P2. (10 points) Using Booth's algorithm as shown in Figure 4.34, multiply two four bits operands 1000 by 1000. Show the results in a table. Explain the result.

P3. (10 points) Problem 4.53.

P4. (10 points) Problem 4.54.

P5. (10 points) Represent the following numbers using floating point representation as per the IEEE 754 standard.

1. 0.1
2. 10.5
3. -2/3
4. a negative infinity
5. 0.1 x 10 ^-135

P6. (10 points) Problem 5.5.
P7. (10 points) Problem 5.8.
P8. (05 points) Problem 5.9.
P9. (05 points) Problem 5.14.

P10. (20 points) Design a module RSlatch(S, R, Q, Qbar) using two NAND gates. Using this module, design a positive-level-triggered Dlatch(D, C, Q, Qbar) module. Use two of these modules to build a positive edge triggered Dflipflop(D, C, Q, Qbar) module.

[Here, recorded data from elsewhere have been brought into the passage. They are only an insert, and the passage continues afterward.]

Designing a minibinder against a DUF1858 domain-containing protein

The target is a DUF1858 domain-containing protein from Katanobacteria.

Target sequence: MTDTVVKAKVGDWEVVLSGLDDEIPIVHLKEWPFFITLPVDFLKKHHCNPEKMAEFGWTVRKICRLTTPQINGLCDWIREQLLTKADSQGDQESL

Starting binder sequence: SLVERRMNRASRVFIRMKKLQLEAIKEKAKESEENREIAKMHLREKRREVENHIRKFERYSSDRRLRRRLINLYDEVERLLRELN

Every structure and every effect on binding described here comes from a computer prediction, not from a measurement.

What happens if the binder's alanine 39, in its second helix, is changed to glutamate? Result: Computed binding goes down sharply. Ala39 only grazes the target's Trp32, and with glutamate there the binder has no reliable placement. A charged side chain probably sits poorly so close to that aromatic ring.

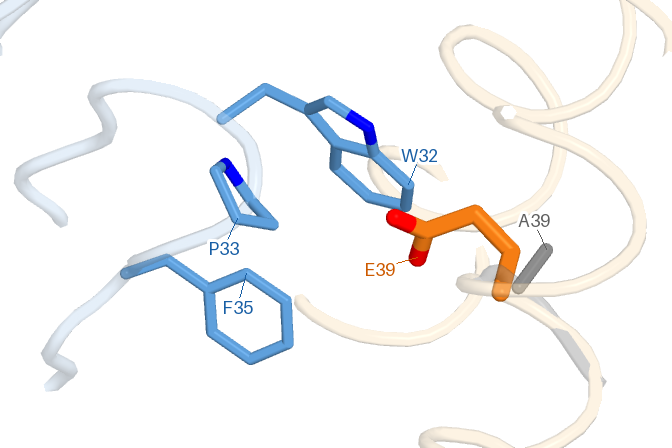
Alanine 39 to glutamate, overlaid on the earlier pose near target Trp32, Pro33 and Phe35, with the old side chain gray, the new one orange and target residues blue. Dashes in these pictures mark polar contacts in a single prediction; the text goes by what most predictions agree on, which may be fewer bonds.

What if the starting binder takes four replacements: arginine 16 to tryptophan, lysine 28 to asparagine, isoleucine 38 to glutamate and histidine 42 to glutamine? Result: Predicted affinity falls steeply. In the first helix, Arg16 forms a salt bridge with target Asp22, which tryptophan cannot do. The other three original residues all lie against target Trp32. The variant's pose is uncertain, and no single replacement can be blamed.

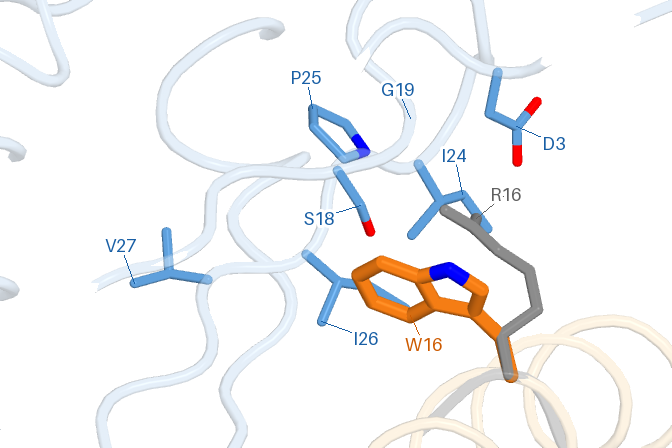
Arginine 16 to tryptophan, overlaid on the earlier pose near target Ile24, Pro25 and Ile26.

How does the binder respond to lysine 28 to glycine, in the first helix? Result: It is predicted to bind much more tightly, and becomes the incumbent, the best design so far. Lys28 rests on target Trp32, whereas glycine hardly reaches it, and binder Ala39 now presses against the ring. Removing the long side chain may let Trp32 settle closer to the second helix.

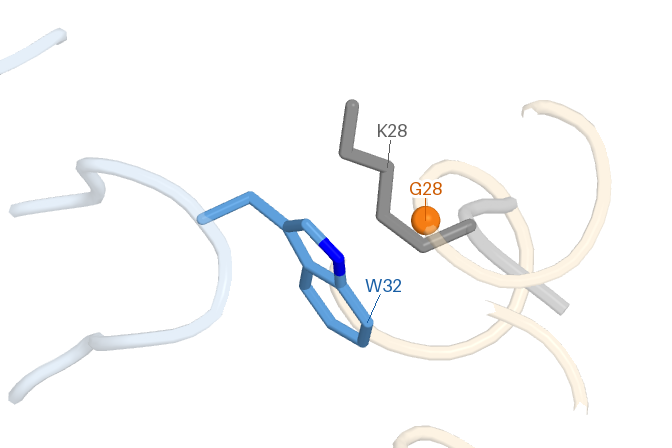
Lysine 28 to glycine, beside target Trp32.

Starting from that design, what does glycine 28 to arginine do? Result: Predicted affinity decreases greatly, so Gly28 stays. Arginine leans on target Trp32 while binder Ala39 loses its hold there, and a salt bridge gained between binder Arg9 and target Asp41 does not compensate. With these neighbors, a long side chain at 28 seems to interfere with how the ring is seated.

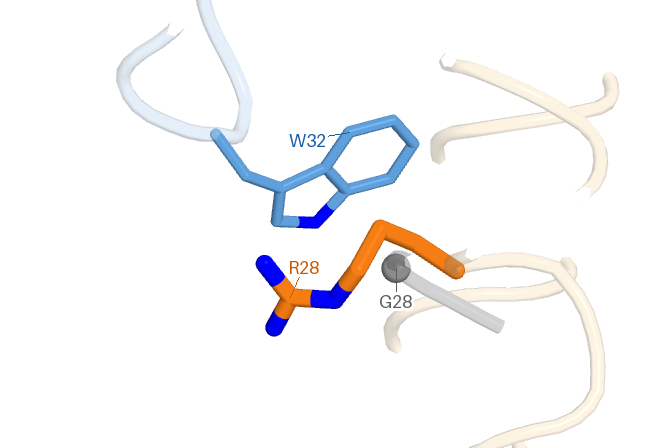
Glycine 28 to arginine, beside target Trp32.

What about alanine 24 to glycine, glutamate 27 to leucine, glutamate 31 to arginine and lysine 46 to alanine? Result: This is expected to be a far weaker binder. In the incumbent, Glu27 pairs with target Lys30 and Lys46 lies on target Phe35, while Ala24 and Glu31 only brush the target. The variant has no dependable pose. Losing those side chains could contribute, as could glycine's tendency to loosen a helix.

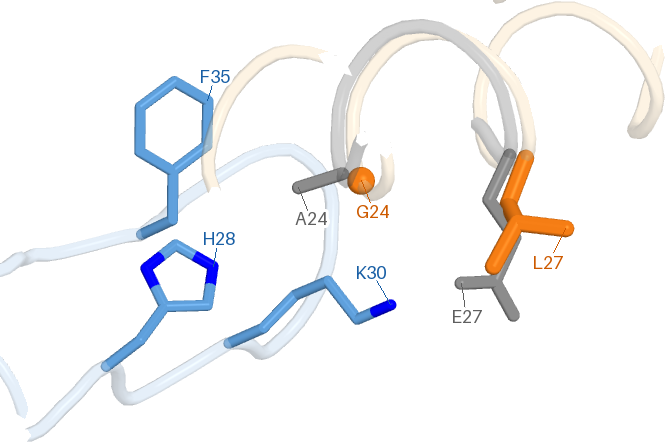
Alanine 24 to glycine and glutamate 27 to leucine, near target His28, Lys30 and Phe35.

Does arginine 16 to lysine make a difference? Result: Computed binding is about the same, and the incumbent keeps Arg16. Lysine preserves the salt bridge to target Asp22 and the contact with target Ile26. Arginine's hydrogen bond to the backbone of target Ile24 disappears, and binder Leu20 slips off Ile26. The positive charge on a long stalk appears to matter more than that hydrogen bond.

Use four Dflipflop modules to build a register REG(D, C, Q) where D and Q are four bits input and four bits output, respectively. C is a free running clock  Use four REG modules to build a four-register file registerfile (datain, dataout1, dataout2, addra, addrb, addrc, write, clock). addra and addrb are two 2-bits addresses to read two registers simultaneously. The data are available on ports dataout1 and dataout2, respectively. addrc is a 2-bit address of the register to be written. datain  is input data. Clock is free running clock and  write is write enable signal that is valid only during middle of a clock cycle when data needs to be written.